**THE TASK:**
Write out again the lines from the line with "3. A50→L enlarged" up to and including the line with "F57→A and G56→I", exactly as they stand below, and skip any picture.

:: RECORDS FOR THIS EXERCISE ::

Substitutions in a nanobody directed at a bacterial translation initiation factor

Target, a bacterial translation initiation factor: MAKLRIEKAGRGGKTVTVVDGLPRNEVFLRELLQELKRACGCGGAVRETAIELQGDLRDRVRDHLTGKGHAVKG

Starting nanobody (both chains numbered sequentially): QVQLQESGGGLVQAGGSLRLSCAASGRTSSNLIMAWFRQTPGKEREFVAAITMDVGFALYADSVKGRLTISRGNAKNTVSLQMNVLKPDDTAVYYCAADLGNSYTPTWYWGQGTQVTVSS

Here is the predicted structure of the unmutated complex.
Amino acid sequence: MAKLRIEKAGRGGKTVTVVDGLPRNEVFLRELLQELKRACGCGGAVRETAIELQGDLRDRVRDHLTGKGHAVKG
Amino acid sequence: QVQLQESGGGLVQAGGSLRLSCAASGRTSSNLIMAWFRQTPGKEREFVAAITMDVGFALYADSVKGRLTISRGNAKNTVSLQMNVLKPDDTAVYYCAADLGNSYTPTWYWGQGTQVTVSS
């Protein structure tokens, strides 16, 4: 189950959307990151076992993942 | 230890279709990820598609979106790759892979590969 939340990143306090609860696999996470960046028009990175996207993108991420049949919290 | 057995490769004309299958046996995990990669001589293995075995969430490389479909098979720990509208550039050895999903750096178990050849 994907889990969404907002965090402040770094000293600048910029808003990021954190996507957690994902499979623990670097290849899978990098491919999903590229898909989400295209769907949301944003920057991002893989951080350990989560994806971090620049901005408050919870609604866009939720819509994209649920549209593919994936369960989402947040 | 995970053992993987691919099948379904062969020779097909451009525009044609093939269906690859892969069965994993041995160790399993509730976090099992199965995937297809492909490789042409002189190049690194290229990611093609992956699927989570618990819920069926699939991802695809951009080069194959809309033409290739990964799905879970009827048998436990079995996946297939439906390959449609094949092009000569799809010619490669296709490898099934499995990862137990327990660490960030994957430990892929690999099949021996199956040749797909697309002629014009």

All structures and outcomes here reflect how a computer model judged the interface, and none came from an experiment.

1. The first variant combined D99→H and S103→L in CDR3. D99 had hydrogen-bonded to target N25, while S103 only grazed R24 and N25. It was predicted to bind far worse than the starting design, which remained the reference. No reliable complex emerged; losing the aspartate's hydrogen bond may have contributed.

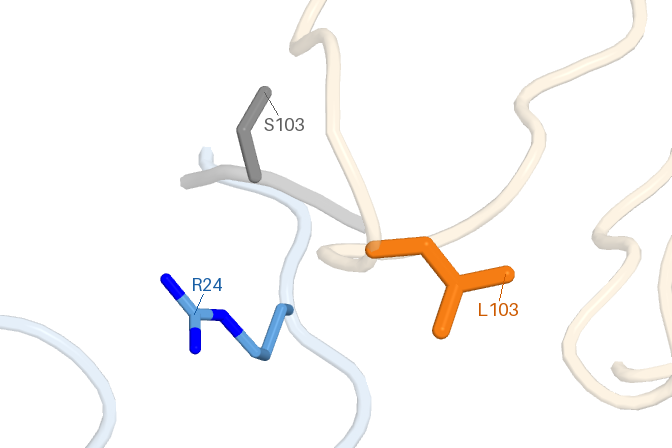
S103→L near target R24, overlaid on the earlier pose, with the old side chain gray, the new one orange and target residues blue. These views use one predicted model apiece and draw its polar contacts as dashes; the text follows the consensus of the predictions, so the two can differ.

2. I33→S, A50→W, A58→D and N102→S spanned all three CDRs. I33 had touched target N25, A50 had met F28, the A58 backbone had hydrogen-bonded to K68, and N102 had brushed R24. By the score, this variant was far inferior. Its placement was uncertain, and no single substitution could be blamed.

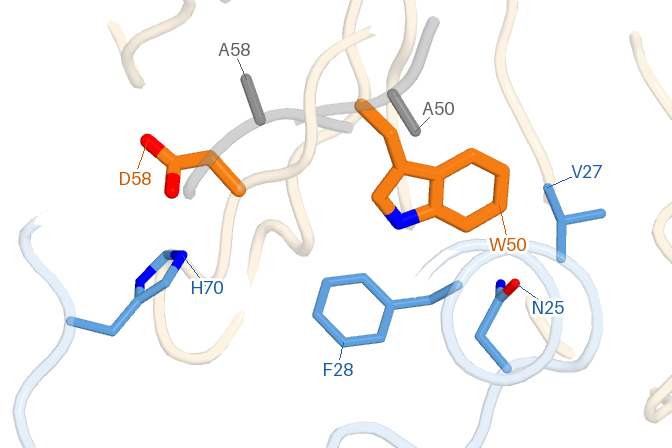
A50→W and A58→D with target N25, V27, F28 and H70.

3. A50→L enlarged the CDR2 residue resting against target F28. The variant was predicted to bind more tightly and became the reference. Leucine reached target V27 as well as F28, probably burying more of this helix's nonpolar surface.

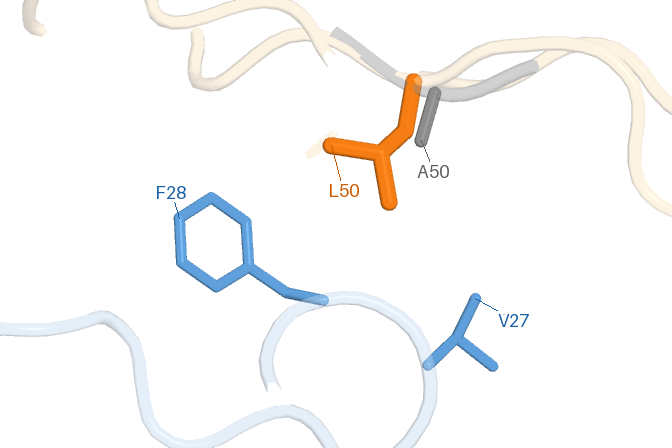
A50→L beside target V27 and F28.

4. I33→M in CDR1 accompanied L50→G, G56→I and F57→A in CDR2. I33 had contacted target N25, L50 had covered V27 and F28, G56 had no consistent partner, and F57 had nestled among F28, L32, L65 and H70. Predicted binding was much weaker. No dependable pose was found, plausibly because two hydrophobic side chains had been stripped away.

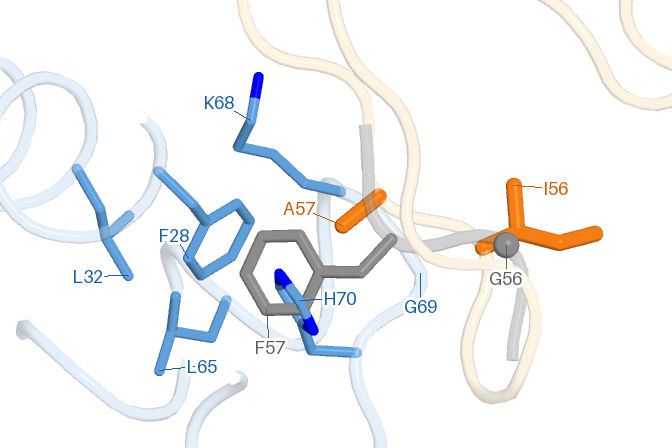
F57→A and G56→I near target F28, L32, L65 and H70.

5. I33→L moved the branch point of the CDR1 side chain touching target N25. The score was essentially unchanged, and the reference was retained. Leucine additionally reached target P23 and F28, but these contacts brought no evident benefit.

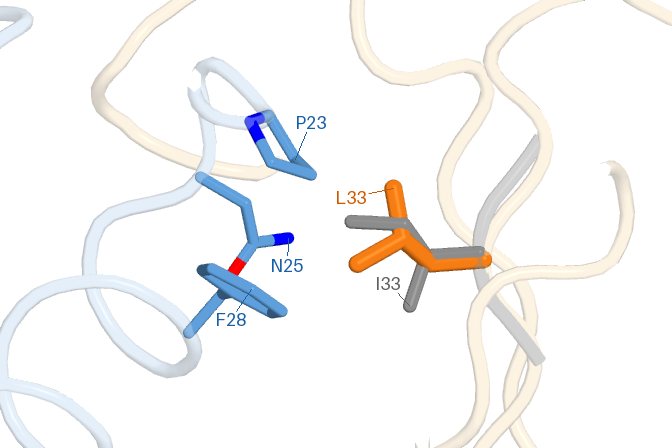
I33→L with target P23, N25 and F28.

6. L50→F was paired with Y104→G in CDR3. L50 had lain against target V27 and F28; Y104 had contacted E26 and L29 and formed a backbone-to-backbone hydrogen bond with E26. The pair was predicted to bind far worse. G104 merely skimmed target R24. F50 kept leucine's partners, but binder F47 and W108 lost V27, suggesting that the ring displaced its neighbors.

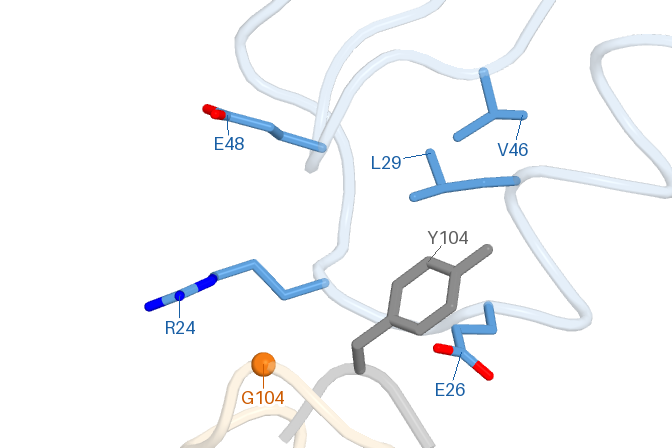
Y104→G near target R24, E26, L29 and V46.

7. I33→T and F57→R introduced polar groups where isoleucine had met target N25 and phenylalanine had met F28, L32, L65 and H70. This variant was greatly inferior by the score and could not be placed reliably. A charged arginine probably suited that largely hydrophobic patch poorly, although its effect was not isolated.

:::

**EXERCISE RESPONSE:**
3. A50→L enlarged the CDR2 residue resting against target F28. The variant was predicted to bind more tightly and became the reference. Leucine reached target V27 as well as F28, probably burying more of this helix's nonpolar surface.

A50→L beside target V27 and F28.

4. I33→M in CDR1 accompanied L50→G, G56→I and F57→A in CDR2. I33 had contacted target N25, L50 had covered V27 and F28, G56 had no consistent partner, and F57 had nestled among F28, L32, L65 and H70. Predicted binding was much weaker. No dependable pose was found, plausibly because two hydrophobic side chains had been stripped away.

F57→A and G56→I near target F28, L32, L65 and H70.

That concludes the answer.